Le 7 février, la péninsule ibérique a été submergée par la tempête Marta, entraînant des pluies torrentielles et des vents violents, principalement dans le sud de l'Espagne et au Portugal. Cette calamité a coûté la vie à un pompier volontaire de 46 ans lors d'une opération de secours dans une rivière à Campo Maior, dans le district de Portalegre, comme l'a rapporté l'Autorité nationale de protection civile.
Ce nouvel épisode météorologique s'inscrit dans une série d'événements climatiques extrêmes ayant déjà causé de lourdes pertes, suite à la dépression Leonardo ayant précédemment fait des victimes dans les deux pays.

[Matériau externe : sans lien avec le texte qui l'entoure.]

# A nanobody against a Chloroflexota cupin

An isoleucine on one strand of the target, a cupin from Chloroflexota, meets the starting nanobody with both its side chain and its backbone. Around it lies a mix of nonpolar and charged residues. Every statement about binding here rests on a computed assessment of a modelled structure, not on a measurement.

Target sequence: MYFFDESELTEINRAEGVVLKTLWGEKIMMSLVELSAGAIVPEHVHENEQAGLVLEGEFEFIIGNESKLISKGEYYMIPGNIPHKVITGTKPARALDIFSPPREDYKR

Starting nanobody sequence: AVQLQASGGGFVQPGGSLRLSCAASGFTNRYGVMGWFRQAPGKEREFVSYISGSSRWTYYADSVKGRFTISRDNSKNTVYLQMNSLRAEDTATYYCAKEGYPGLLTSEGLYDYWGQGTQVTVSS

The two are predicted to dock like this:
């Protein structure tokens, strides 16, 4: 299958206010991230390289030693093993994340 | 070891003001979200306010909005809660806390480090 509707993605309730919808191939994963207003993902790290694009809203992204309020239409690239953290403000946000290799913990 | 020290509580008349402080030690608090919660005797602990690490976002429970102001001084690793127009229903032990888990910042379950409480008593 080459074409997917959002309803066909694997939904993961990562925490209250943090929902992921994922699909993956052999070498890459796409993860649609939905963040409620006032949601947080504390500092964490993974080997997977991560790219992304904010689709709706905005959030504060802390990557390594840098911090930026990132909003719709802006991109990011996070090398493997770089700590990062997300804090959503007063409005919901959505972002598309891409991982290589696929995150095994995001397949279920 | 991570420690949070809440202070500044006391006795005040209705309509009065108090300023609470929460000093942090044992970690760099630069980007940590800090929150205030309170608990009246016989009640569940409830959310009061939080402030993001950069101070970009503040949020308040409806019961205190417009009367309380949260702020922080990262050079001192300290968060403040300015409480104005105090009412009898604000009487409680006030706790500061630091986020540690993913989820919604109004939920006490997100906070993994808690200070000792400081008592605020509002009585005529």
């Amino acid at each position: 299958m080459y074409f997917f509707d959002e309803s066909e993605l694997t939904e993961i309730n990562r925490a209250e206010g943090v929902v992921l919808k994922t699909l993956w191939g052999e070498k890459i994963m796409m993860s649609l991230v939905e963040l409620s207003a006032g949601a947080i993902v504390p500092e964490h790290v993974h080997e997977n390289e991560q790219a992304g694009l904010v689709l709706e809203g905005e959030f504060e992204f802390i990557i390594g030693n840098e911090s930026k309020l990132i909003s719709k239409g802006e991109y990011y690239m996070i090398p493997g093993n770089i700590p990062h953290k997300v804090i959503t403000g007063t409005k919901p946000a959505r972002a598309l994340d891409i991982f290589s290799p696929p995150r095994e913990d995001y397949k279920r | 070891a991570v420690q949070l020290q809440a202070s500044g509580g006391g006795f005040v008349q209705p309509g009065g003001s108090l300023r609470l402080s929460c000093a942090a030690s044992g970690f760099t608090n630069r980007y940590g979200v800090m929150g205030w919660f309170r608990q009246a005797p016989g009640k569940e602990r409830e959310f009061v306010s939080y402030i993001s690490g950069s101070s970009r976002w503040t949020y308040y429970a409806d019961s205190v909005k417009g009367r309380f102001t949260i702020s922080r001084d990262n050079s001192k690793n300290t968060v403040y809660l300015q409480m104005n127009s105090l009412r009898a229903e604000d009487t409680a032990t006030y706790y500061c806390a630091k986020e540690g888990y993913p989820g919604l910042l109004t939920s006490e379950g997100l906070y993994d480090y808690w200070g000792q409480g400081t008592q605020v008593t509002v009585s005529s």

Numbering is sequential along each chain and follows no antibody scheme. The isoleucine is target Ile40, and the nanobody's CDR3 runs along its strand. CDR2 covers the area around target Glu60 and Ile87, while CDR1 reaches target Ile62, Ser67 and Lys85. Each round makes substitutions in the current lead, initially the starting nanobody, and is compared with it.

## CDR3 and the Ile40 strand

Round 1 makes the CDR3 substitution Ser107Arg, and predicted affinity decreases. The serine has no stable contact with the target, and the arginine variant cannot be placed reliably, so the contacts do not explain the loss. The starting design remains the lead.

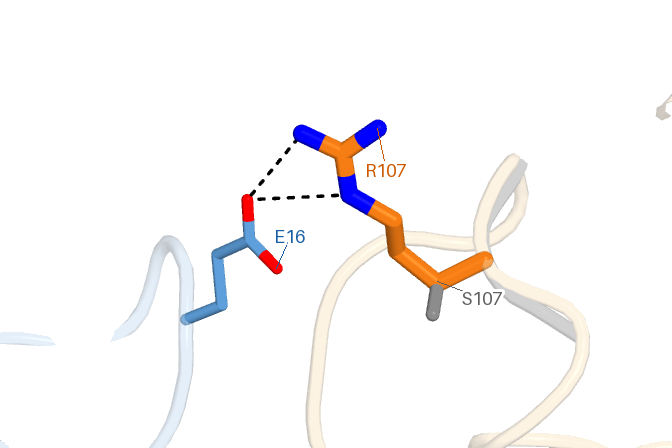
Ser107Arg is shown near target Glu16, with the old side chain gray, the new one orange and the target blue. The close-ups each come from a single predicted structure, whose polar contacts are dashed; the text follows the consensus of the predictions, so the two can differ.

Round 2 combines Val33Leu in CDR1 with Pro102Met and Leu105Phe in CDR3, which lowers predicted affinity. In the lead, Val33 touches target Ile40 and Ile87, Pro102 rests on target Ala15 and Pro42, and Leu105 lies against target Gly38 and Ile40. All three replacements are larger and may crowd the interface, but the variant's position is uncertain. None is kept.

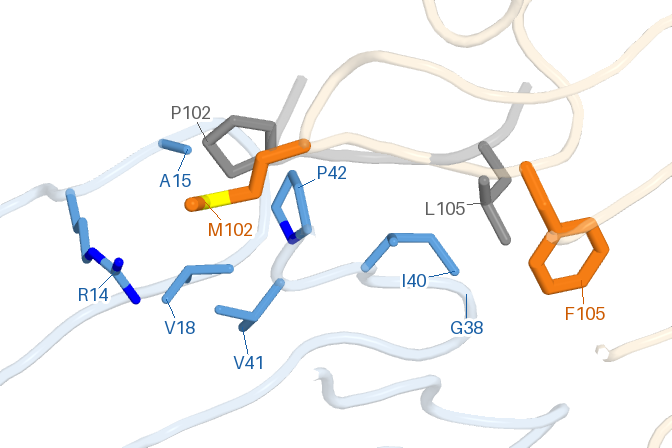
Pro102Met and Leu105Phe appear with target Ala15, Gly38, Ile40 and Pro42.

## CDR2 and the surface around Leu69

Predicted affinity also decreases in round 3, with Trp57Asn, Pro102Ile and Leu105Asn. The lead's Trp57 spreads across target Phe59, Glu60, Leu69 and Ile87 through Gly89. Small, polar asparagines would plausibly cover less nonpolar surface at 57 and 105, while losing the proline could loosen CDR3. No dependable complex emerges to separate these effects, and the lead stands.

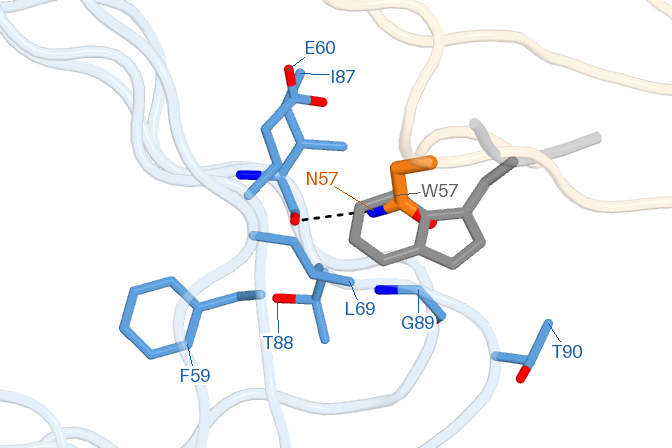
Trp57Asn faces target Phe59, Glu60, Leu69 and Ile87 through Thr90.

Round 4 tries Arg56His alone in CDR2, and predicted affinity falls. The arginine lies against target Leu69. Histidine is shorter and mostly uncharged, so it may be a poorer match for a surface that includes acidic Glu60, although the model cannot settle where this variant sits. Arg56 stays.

Le Premier ministre portugais, Luis Montenegro, a décrit ces conditions comme "exceptionnellement violentes", soulignant la répétition de tels phénomènes depuis janvier.
Des milliers d'évacués en Andalousie
En Espagne, c'est principalement en Andalousie que les conséquences de la tempête se sont fait ressentir, selon l'agence météorologique nationale Aemet. Le président andalou, Juan Manuel Moreno, a déclaré lors d'une conférence de presse : "Nous n'avons jamais vu une telle série de tempêtes". Les pluies intenses ont entraîné la fermeture de nombreuses routes et la suspension du trafic ferroviaire.
Environ 11 000 personnes ont dû être évacuées de leurs domiciles dans les zones touchées, et les dommages matériels, combinés à ceux causés par la dépression précédente, devraient entraîner un impact économique de plusieurs millions d'euros. "Le secteur agricole souffre énormément", a précisé Moreno, en mentionnant les travaux de réparation routière estimés à plus de 500 millions d'euros. Face à cette situation jugée "inédite", la région prévoit de demander l'assistance de l'État espagnol et du Fonds de solidarité de l'Union européenne, qui est activé lors de catastrophes naturelles majeures.